One particular injustice, perhaps the most trumpeted, is that of the small high street retailers we have heard about, struggling to survive against the onslaught of internet shopping. In ordinary business terms, the free-market economy dictates the survival rate of businesses, but in this case there is an important further dimension—so much more important—which is the public interest case for healthy high streets. They provide a social necessity to our communities, a valuable asset in the social fabric. We know the subject is complex. A number of high street retailers and major supermarkets have websites; some SMEs may rely on them. These and other good reasons simply complicate the matter; they do not make it impossible.
There is a fiscal irony here. The growing turnover and profitability of internet retail is directly felt in the high street by falling demand. Falling demand translates as falling rental value. It follows that the rateable value will fall. Without this amendment or something similar to it, net tax receipts will also fall. Introducing fairness to the rates paid by internet retailers will go some way—possibly a very long way—to making up for the loss of high street rate contributions.

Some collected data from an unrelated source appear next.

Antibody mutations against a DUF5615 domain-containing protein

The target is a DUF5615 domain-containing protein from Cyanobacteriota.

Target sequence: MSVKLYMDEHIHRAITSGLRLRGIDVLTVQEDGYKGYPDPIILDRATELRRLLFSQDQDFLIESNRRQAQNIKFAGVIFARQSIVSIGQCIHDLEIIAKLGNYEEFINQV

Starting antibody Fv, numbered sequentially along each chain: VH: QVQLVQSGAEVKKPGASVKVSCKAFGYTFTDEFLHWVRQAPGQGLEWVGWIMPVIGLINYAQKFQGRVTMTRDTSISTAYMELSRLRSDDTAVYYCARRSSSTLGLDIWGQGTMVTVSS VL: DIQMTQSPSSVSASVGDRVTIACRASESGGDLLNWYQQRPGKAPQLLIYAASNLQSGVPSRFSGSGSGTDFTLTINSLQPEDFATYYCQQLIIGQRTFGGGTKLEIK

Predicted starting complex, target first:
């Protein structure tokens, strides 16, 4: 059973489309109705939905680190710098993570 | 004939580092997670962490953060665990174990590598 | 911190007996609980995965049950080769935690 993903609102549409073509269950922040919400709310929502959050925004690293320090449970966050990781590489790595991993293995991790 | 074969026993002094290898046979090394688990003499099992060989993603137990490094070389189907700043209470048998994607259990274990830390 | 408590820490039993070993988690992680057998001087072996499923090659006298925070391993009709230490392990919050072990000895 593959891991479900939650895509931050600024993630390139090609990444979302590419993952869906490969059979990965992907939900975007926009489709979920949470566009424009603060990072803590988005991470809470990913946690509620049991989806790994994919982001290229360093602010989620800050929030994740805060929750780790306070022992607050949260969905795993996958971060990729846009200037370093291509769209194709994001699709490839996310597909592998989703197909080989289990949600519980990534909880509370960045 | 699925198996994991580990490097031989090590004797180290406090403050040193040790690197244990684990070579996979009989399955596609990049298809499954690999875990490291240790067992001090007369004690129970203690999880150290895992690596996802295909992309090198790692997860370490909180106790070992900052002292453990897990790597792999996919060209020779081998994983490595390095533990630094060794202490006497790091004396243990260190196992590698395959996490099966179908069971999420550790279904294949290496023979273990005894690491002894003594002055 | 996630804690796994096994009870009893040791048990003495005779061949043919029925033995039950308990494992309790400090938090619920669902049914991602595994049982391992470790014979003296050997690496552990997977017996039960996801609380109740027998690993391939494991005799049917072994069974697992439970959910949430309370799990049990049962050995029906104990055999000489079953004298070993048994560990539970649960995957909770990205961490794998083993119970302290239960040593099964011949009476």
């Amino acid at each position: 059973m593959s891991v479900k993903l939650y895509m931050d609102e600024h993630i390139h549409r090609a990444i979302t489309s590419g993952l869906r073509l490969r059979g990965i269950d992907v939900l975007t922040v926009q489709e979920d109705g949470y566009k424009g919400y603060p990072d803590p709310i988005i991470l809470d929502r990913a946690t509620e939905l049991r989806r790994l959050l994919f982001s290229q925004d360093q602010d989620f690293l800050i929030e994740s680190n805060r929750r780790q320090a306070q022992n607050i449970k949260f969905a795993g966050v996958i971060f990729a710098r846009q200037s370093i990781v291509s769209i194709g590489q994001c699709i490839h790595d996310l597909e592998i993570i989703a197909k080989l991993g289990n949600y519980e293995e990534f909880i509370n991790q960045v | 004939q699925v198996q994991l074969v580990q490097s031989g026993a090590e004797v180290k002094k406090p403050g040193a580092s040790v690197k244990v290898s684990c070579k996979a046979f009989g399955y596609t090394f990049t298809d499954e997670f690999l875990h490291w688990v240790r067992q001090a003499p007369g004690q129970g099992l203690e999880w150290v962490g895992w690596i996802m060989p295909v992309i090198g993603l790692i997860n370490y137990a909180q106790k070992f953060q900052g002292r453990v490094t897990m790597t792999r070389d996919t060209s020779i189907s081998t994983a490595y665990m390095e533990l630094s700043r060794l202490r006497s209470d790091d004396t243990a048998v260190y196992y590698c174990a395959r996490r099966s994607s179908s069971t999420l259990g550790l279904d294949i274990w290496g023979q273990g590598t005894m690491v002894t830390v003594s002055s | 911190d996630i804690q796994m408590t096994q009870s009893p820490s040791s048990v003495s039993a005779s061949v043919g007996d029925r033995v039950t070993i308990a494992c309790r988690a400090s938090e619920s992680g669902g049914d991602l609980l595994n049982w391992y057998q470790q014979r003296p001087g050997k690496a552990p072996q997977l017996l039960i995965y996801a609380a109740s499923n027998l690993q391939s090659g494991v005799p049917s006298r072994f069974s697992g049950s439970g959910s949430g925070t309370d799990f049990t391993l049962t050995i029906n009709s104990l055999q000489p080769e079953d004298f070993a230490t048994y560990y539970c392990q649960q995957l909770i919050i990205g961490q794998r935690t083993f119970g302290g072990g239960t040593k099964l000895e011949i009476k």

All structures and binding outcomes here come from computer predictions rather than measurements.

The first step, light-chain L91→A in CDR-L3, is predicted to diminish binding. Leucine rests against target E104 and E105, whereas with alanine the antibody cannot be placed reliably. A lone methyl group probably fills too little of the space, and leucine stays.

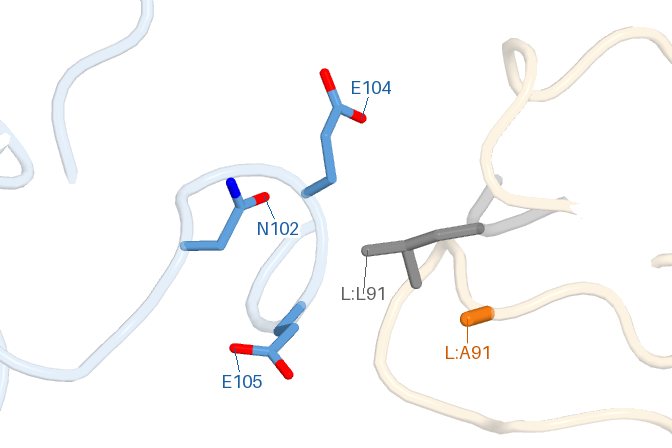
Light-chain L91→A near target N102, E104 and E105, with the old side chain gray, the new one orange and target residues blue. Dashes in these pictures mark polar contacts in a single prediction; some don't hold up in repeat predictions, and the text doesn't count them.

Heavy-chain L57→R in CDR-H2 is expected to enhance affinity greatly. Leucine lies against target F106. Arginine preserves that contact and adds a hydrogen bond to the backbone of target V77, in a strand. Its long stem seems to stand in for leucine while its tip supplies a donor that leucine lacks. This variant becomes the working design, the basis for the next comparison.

The solution lies in a new property use class for the purposes of assessing NDR—not to overlap with use classes in the planning Acts; I would run a mile from that. This would be purely for rating. It would correct the current major imbalance between retailers paying warehouse rates and high street retailers paying high street rates. Warehouse rates are a fraction of high street equivalents. Internet retailers know this, and their profits swell by the artificial discount the system supports.
The amendment proposes that the Government conduct a review to make recommendations for a new rating use class. It would harness expertise from the commercial property sector. The amendment gives the Government 12 months to bring a new Bill before Parliament with recommendations to correct this widely recognised injustice.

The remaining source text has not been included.